Теперь она слушала не перебивая, и он говорил ровно, уверенно, будто только ему и никому больше не дано рассуждать. Он говорил, что для солдата особенно важно знать перед боем, что дома у него спокойно, а какой покой у бойца, если доходят разговоры: там, там, там…

Неожиданно распахнулась дверь со двора, пропустила худенькую шуструю старушку.

— Татьяна-то иде? — спросила у свекрови, но тут же разглядела и Пирогова и председательшу. — Там от Гераськи прибег мальчонка. Витька. Велит итить. Что-то там у них…

Мальчишке было лет одиннадцать. Маленький, худенький, стриженный под армейский «нуль», он был круглоголов и не по летам серьезен.

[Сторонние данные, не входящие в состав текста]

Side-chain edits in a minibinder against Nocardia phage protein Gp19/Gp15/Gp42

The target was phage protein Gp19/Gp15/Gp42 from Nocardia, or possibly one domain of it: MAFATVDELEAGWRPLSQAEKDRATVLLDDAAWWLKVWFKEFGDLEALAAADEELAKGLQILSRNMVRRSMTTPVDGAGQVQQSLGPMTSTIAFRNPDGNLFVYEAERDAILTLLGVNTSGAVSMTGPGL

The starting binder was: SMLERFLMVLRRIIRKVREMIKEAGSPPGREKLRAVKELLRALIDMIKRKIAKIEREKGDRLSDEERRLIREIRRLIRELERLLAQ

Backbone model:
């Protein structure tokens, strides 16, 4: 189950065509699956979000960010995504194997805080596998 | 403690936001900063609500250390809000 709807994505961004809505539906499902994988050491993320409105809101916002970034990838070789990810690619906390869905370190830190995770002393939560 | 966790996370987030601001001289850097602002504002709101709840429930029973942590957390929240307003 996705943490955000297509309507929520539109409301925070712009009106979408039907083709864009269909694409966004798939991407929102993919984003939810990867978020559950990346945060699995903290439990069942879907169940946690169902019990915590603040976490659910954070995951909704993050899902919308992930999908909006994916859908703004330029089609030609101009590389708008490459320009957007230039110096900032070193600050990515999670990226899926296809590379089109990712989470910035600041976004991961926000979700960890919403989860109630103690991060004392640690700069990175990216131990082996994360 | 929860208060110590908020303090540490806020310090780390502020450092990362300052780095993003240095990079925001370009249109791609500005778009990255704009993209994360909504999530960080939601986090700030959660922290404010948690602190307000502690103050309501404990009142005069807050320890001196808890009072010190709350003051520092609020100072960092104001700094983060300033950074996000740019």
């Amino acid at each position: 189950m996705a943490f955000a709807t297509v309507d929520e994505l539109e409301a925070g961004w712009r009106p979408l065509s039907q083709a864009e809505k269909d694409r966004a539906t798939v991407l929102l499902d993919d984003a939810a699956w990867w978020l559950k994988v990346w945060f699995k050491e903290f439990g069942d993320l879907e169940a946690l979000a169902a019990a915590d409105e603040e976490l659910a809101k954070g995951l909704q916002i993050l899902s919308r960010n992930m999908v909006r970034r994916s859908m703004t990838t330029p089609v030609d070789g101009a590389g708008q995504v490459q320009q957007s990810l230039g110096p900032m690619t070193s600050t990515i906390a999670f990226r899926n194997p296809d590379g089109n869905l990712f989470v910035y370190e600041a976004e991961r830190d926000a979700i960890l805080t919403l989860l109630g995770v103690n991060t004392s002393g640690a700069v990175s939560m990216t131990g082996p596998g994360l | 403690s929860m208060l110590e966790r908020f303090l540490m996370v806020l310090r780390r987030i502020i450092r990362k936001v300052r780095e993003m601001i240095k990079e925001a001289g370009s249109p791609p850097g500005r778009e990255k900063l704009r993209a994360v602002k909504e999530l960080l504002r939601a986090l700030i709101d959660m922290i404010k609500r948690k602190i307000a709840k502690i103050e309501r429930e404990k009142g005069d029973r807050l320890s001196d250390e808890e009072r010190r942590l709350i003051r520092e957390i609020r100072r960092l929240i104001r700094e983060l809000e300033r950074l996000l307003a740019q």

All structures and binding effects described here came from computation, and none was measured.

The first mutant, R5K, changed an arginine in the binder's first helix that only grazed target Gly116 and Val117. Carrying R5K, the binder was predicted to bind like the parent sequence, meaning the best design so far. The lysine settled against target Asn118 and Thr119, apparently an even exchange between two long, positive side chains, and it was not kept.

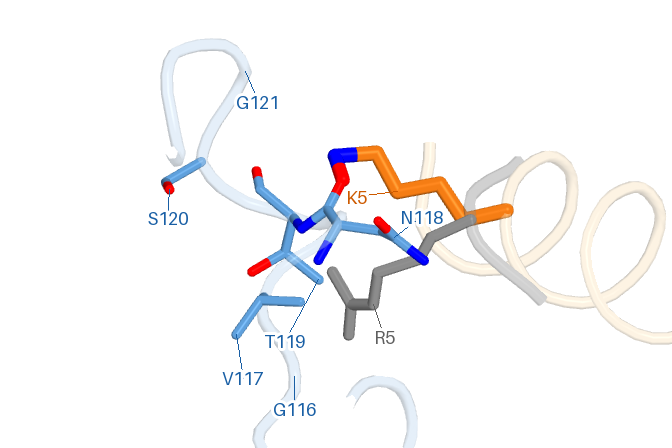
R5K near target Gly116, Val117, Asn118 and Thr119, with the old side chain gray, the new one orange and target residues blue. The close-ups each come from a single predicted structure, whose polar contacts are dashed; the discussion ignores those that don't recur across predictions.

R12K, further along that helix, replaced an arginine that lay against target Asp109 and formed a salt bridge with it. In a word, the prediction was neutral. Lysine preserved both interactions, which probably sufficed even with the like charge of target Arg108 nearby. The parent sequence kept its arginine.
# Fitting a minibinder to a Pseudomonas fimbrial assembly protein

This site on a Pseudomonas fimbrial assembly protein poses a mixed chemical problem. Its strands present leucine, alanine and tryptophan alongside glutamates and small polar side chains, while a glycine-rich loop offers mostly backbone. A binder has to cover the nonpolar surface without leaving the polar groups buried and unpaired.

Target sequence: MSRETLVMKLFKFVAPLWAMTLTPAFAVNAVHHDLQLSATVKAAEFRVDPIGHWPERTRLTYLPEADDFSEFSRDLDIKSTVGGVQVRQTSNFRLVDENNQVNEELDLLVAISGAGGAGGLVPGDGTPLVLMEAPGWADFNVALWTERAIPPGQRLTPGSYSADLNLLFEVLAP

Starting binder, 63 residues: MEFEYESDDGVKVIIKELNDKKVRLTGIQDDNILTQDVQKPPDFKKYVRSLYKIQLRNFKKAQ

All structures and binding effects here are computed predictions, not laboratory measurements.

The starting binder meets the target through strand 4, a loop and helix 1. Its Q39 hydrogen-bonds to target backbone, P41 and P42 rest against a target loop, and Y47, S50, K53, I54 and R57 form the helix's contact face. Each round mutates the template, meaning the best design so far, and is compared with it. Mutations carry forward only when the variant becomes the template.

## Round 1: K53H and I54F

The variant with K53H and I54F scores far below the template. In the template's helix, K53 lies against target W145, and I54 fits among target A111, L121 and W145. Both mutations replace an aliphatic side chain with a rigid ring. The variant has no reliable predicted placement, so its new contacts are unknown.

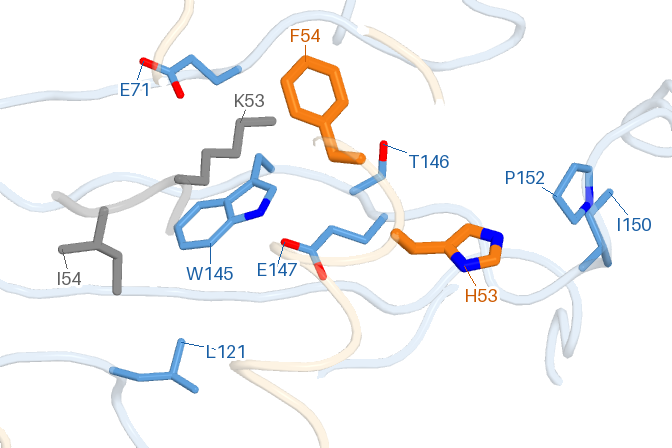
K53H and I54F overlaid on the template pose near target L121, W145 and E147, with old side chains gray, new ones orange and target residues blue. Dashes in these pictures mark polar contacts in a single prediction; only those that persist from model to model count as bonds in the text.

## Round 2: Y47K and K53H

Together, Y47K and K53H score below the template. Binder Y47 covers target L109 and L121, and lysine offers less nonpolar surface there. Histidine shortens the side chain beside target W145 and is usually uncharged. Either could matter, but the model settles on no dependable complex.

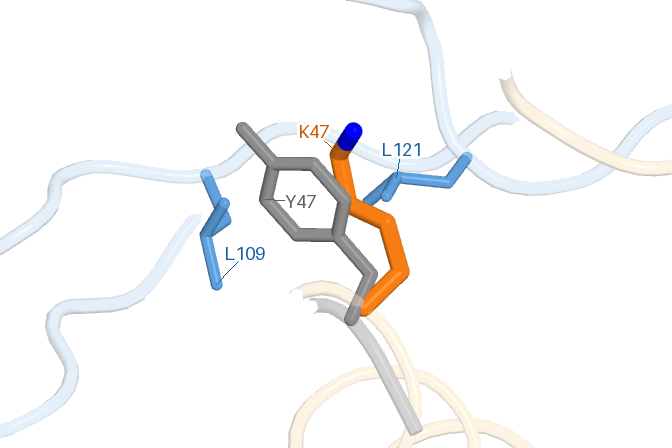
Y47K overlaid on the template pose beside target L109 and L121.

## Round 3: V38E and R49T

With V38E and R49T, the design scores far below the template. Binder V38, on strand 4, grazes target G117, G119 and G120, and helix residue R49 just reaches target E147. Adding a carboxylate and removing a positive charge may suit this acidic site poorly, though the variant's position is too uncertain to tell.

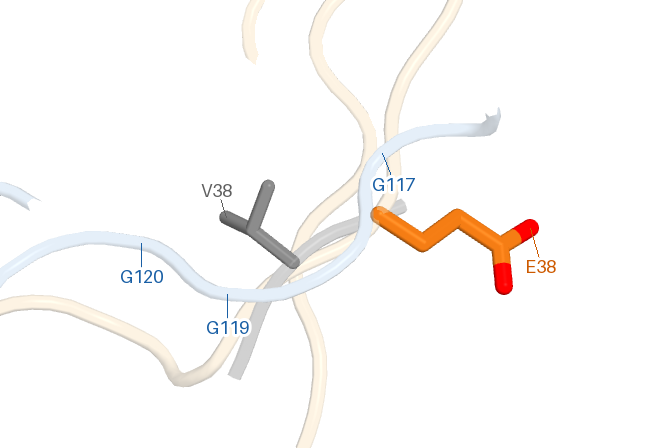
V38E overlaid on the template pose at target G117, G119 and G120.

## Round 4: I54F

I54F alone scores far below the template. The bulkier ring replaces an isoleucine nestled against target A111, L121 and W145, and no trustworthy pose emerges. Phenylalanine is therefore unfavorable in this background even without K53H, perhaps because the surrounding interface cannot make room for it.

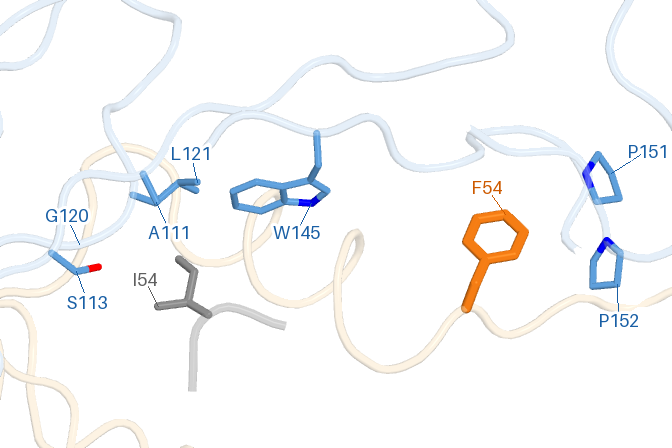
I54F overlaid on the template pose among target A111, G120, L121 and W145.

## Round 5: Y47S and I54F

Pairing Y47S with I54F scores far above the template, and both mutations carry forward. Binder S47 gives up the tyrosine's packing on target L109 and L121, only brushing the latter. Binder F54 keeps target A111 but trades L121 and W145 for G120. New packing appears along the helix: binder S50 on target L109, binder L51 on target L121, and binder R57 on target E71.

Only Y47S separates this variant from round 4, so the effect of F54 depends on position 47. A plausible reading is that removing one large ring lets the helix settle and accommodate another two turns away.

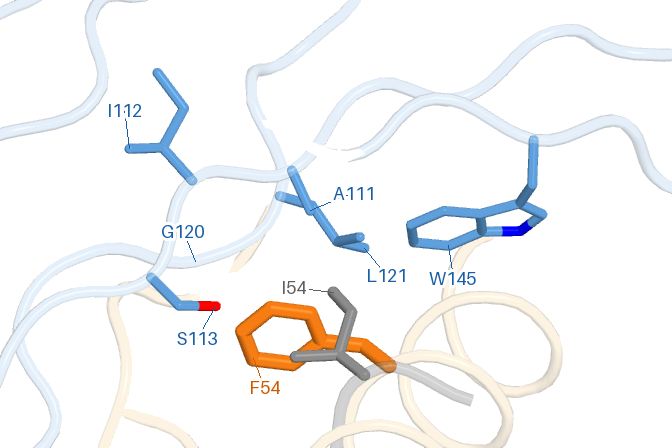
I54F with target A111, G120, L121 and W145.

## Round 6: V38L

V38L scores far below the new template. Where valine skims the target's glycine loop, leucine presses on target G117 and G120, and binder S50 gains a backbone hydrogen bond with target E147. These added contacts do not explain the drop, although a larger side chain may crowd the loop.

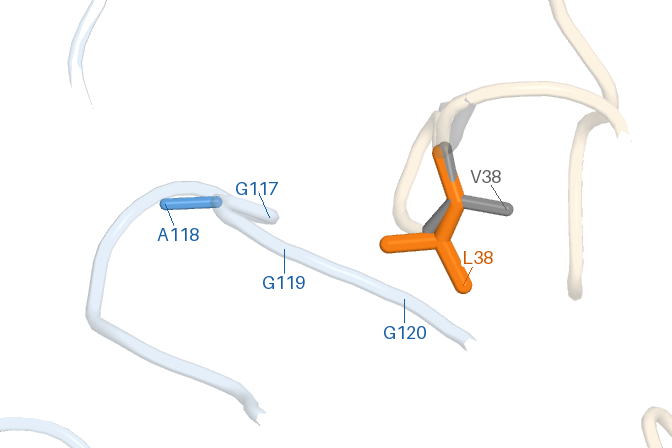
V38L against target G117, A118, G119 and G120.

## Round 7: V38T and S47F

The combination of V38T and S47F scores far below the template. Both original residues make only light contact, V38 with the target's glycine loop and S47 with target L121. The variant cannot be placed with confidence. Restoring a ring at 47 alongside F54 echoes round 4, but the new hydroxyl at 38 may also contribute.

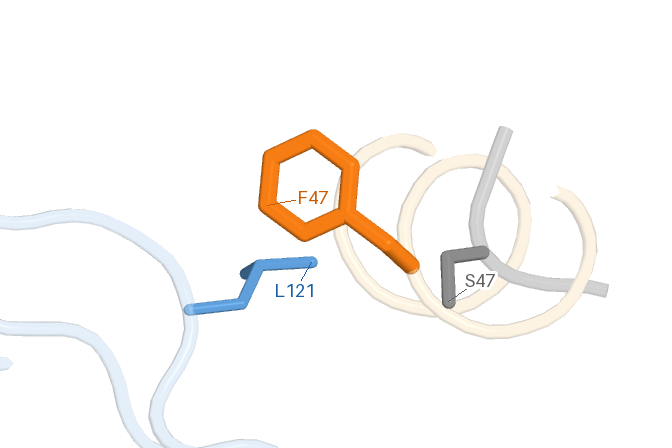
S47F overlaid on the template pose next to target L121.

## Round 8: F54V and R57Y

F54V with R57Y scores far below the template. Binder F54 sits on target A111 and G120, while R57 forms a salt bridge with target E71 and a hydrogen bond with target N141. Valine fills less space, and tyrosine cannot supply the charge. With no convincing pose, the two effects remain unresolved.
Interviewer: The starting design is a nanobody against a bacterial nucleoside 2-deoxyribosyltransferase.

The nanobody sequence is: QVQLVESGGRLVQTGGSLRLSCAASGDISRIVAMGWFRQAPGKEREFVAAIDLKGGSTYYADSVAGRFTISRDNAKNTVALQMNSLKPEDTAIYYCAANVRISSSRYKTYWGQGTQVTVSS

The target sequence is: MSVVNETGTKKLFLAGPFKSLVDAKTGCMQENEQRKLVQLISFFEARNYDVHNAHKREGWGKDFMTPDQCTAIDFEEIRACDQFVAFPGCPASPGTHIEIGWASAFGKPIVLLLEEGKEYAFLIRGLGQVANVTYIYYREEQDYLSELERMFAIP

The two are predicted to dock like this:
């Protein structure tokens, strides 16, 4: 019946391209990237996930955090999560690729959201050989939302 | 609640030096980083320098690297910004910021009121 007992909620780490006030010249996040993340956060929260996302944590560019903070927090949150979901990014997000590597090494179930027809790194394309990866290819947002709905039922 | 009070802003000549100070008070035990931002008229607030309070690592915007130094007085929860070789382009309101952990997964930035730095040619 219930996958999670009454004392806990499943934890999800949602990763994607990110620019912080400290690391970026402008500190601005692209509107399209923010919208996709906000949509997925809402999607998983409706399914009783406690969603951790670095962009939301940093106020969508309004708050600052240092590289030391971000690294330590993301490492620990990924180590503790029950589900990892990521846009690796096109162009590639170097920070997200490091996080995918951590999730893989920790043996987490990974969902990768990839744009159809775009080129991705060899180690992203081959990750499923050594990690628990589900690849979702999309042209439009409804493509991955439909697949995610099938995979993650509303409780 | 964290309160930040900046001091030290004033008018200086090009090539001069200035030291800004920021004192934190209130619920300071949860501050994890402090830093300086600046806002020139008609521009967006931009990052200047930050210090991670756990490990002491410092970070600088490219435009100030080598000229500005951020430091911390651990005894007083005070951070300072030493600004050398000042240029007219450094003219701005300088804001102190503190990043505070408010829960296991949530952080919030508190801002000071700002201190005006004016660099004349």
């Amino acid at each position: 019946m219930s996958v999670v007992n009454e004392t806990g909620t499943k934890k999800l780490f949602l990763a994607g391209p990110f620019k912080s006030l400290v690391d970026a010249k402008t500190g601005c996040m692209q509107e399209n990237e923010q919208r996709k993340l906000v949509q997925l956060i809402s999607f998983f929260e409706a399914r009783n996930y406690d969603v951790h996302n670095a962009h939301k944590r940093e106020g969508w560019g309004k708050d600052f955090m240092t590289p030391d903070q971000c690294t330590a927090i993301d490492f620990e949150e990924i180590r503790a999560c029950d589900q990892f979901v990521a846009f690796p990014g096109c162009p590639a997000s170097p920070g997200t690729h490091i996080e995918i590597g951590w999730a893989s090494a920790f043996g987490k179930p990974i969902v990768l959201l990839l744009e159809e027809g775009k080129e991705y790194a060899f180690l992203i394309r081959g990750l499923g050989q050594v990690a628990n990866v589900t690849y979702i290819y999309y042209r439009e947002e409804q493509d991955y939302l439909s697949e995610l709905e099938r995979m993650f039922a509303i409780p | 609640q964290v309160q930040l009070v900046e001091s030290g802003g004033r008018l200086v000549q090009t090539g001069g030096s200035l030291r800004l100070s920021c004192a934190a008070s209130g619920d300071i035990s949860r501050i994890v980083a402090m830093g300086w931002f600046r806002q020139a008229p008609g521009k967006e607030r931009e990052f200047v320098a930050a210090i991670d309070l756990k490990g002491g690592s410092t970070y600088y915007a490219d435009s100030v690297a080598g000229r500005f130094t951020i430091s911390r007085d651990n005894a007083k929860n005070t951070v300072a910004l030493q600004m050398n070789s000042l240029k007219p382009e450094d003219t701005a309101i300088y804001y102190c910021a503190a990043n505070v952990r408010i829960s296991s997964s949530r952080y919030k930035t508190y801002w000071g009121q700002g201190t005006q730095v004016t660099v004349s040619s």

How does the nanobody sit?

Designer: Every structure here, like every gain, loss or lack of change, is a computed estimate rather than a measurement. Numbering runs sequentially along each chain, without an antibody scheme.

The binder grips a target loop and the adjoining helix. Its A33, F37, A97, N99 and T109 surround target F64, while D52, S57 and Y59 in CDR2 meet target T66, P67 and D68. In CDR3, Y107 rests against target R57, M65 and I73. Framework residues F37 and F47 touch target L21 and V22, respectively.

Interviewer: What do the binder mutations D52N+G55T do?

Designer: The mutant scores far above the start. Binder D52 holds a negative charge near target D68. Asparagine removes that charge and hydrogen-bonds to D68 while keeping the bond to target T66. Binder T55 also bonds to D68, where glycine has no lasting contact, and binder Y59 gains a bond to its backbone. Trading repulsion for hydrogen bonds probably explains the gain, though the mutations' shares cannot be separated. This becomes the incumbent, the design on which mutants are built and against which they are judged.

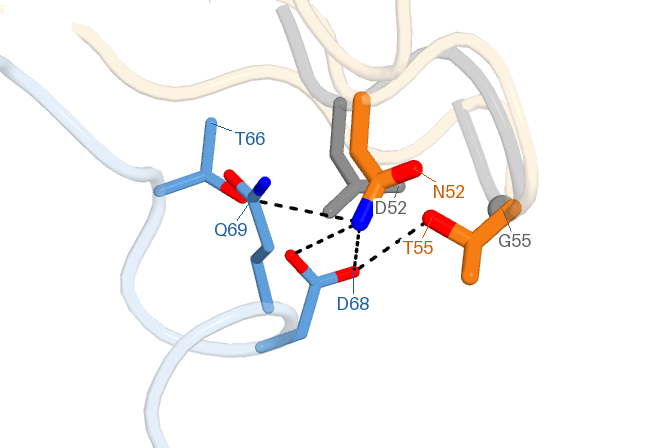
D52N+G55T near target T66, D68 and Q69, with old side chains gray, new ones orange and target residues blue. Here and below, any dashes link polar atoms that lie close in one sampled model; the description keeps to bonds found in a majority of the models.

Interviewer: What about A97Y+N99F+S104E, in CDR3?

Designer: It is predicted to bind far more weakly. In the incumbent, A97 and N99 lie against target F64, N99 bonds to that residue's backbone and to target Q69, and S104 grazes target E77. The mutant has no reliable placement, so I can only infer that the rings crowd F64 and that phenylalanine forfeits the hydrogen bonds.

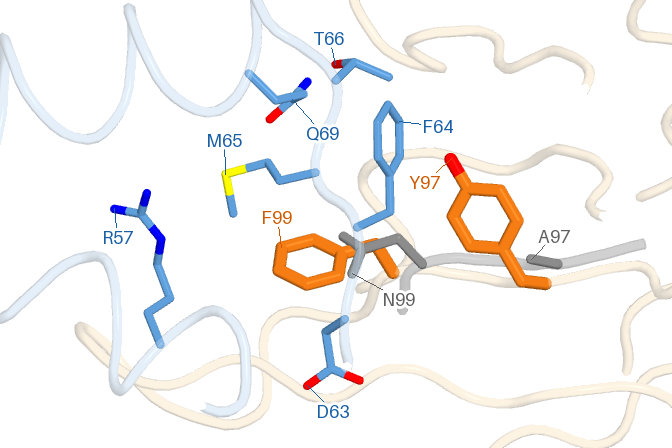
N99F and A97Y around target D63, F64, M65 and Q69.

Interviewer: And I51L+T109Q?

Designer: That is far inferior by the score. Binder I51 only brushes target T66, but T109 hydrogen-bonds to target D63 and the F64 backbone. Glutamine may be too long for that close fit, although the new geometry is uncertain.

— Дед зовет к себе. — Сказал, как приказал, держа взгляд на Пирогове. — Кто-то солью овец подманывает.

— Солью? — переспросил Пирогов. Заныло сразу в груди. Вон где вынырнула соль. Та, что в машине взята. Другая — на вес золота в хозяйствах. Да и вся история машины будто бы высветилась.

— Проводи меня к деду. Это далеко?

— Не-е. В Баранголе.

— Поедем в моем ходке, — предложила Рощина. — Втроем вместимся. Пусть ваш… отдохнет.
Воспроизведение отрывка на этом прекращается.